下午的太阳又大又晒,少年在操场上一个人待着,可是不知道为什么他主动站在坐在阳光下,而不是待在较为凉爽的树荫下。
阿谧看到少年的皮肤被灼热的阳光慢慢晒红。
把矿泉水瓶放到一边,就往小卖部走。
“圆圆,你去小卖部给我带根雪糕!”
苏哟扯着嗓子大喊,不远处休息的江圣铭看到少女又往小卖部走,心神动了一下,站起身也走了过去。
“一瓶矿泉水和一个雪糕,八元。”
收营员把价钱设置好,阿谧用校园卡一刷提着东西就往操场走,江圣铭买了一袋子的雪糕刷了卡就赶紧跟在了少女的后面。
不远的距离,但也不会引起怀疑。
江圣铭将买回的雪糕分给了其他的同学,他心不在焉地盯着移动的身影,看到她将雪糕递给了朋友,看到她往另一边走,最后停在了一个少年的面前。
头顶投下一片阴影,言跃抬起头对上足够冷淡的眼神。
“给你的。

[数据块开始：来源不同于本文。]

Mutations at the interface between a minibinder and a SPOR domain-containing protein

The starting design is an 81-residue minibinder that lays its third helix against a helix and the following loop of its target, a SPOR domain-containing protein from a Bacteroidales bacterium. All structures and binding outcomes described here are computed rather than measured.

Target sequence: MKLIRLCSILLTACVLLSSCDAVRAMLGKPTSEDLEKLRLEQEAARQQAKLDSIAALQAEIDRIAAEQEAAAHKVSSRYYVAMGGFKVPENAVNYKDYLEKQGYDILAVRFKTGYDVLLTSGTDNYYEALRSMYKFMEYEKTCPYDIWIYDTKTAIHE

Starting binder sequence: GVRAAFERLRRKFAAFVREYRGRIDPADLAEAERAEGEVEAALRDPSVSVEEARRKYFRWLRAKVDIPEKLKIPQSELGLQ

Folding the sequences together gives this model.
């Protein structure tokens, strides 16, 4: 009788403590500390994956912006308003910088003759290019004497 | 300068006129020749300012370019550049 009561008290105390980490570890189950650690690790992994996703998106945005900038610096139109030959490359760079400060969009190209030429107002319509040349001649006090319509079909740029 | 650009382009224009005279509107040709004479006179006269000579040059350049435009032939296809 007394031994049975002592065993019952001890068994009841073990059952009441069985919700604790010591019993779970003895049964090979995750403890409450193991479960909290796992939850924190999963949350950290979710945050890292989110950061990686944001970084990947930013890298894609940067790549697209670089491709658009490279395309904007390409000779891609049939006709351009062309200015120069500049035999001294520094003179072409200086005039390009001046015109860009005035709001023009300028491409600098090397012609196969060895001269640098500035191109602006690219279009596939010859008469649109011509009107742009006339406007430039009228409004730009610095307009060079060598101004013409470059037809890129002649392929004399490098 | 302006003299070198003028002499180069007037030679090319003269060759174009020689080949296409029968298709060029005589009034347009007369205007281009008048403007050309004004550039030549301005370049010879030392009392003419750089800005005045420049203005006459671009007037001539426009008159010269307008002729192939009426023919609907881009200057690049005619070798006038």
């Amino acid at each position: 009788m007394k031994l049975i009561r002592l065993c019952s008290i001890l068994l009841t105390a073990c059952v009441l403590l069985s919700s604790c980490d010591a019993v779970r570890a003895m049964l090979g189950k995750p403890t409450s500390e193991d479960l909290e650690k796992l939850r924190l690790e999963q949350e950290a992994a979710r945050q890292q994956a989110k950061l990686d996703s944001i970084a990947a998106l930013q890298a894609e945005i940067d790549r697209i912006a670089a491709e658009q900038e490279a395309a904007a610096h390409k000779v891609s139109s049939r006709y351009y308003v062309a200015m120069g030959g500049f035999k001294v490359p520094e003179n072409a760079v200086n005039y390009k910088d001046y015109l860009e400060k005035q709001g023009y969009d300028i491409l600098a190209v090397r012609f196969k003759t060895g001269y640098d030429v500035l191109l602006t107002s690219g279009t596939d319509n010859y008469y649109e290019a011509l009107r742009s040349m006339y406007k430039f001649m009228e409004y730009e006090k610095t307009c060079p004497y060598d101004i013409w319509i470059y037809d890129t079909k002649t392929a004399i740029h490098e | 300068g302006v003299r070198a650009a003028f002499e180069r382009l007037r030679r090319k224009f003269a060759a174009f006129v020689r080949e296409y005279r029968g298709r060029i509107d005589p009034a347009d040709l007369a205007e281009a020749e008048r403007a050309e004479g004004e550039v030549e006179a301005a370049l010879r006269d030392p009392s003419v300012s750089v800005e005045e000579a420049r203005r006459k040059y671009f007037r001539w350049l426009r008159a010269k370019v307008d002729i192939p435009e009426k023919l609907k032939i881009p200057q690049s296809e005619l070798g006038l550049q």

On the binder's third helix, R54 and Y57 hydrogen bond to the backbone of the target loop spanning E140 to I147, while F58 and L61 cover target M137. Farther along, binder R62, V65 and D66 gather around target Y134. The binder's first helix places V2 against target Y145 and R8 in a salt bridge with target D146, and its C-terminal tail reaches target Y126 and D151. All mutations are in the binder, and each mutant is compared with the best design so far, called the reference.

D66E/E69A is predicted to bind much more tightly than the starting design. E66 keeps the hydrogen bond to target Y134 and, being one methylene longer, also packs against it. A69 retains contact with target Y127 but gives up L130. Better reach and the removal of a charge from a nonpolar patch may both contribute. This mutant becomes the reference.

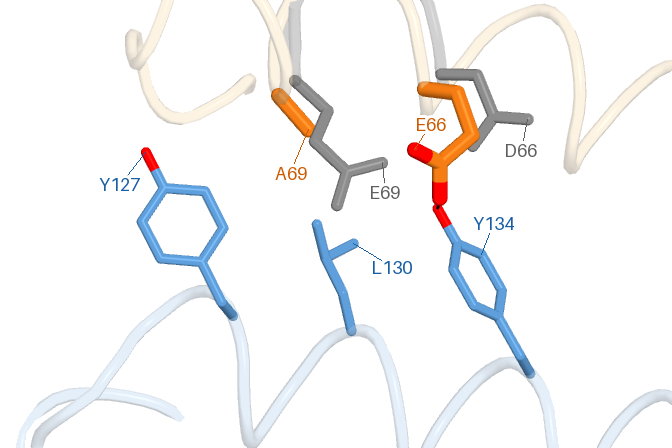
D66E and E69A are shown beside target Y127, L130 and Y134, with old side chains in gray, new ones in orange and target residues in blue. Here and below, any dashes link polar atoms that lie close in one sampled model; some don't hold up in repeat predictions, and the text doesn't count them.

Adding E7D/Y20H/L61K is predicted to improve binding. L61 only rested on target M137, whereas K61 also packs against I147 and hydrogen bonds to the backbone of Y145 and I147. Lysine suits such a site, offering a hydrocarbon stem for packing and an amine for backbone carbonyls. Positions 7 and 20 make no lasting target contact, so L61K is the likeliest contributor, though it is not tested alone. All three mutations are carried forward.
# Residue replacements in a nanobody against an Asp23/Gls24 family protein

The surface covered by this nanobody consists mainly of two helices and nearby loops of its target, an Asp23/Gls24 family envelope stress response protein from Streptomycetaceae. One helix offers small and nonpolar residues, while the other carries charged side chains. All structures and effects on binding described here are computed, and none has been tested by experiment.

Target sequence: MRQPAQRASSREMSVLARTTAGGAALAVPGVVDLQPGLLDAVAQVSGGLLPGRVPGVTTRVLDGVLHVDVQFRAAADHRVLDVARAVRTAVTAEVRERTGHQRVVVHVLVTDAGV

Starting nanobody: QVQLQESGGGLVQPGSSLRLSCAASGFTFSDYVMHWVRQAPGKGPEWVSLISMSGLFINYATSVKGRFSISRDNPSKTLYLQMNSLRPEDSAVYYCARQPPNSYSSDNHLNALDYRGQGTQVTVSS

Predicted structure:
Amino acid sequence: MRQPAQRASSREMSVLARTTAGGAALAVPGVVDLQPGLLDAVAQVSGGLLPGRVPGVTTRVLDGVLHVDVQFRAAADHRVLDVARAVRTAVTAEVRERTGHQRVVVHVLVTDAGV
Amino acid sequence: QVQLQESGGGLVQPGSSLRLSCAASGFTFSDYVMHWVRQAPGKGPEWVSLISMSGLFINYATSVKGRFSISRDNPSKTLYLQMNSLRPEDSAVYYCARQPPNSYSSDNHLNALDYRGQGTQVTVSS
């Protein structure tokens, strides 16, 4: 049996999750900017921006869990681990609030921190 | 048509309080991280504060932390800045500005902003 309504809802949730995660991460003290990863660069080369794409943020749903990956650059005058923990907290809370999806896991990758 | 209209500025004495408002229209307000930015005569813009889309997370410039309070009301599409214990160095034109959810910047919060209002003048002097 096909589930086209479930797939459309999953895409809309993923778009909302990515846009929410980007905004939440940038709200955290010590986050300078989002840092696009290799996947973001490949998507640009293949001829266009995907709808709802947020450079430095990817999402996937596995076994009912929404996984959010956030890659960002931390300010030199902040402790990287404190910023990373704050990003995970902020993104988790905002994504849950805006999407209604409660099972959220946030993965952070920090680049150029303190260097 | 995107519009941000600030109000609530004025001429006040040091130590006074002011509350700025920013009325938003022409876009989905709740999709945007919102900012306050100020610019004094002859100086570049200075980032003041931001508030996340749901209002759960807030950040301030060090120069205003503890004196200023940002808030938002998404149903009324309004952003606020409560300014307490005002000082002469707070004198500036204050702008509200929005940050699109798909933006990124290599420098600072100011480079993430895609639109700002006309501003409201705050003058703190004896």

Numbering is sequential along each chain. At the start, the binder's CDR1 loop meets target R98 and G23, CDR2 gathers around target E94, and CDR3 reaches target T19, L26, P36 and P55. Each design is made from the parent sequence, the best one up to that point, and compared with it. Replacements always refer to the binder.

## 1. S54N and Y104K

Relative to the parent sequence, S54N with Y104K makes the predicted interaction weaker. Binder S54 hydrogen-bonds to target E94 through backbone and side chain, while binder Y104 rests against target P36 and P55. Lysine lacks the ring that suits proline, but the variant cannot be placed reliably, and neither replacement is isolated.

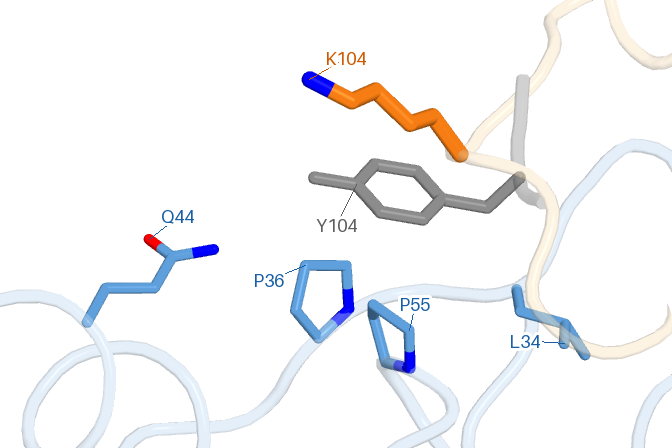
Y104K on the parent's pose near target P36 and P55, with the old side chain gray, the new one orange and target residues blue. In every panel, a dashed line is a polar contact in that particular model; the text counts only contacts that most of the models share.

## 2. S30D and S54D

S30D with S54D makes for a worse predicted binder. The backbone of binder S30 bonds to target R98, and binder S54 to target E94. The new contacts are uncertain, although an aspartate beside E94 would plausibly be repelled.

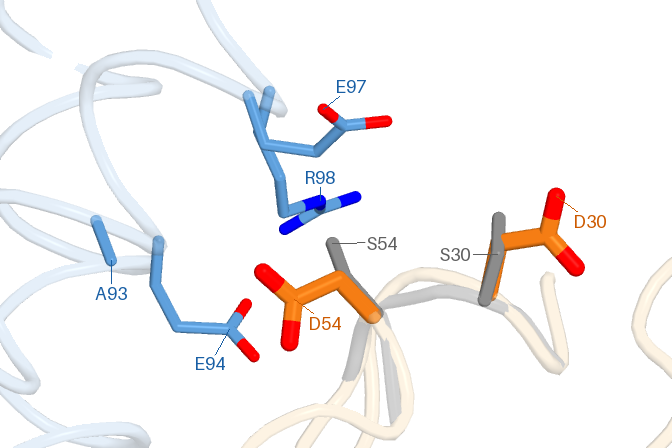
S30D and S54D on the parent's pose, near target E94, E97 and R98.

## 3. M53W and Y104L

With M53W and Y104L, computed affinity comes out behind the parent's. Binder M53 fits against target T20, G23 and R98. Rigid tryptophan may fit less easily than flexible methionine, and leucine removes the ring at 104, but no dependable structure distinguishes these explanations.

”
阿谧将冰镇过的矿泉水丢到少年的怀里,其他的什么也没有说,另一只手拿着自己还未喝完的矿泉水绕过他,径直离开了操场。
“圆圆,等等我啊,一起回教室啊!”
苏哟大喊,从离她最近的出口往教学楼跑。阿谧站在入口看了她一眼,稍等了一下,当苏哟跑到她身边之后再往楼上走。
苏哟嘬着雪糕,怕雪糕化滴得到处都是,她吃得很快,等吃完后才八卦地问:“圆圆,你和言跃什么时候关系那么好了?”
“给瓶矿泉水也是关系好?”
“那可是言跃啊,班上可是都一致无视孤立他的,就算长得不错,班上也没有任何人去接近的。”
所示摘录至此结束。